◆ **Your goal**: Please report every line from the material that contains the word "first".

◆ **Material shown**:
=-=-=
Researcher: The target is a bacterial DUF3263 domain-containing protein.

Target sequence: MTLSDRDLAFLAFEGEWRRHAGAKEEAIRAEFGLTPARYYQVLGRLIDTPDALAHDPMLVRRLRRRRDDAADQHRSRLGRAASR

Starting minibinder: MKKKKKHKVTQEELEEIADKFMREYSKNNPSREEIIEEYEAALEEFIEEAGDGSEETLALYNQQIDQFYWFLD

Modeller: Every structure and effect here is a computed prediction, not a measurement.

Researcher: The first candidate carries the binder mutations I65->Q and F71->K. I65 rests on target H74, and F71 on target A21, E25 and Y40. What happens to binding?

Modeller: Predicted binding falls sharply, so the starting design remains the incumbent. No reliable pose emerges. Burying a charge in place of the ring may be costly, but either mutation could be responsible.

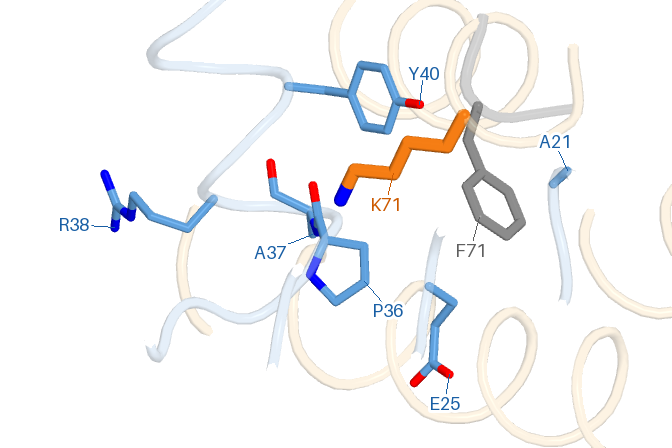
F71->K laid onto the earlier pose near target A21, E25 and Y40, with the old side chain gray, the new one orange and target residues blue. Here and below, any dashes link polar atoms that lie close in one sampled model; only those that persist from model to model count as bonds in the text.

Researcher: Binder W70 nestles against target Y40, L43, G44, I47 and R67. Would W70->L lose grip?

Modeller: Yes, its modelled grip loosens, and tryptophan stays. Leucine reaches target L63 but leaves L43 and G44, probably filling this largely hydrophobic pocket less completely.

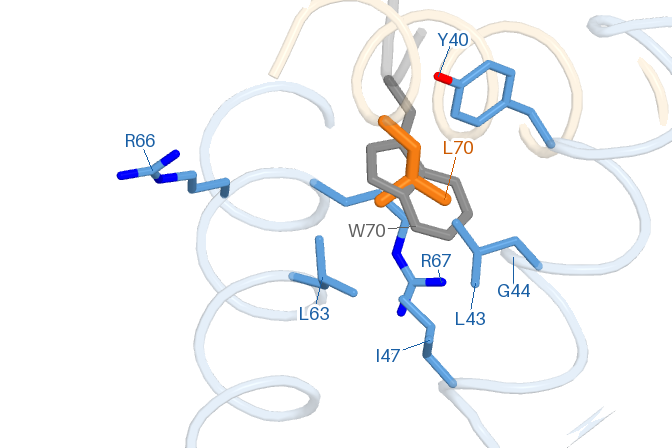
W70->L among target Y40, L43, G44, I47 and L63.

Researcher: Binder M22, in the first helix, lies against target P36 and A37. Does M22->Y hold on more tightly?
=-=-=
◆ **Task answer**:
Researcher: The first candidate carries the binder mutations I65->Q and F71->K. I65 rests on target H74, and F71 on target A21, E25 and Y40. What happens to binding?
Researcher: Binder M22, in the first helix, lies against target P36 and A37. Does M22->Y hold on more tightly?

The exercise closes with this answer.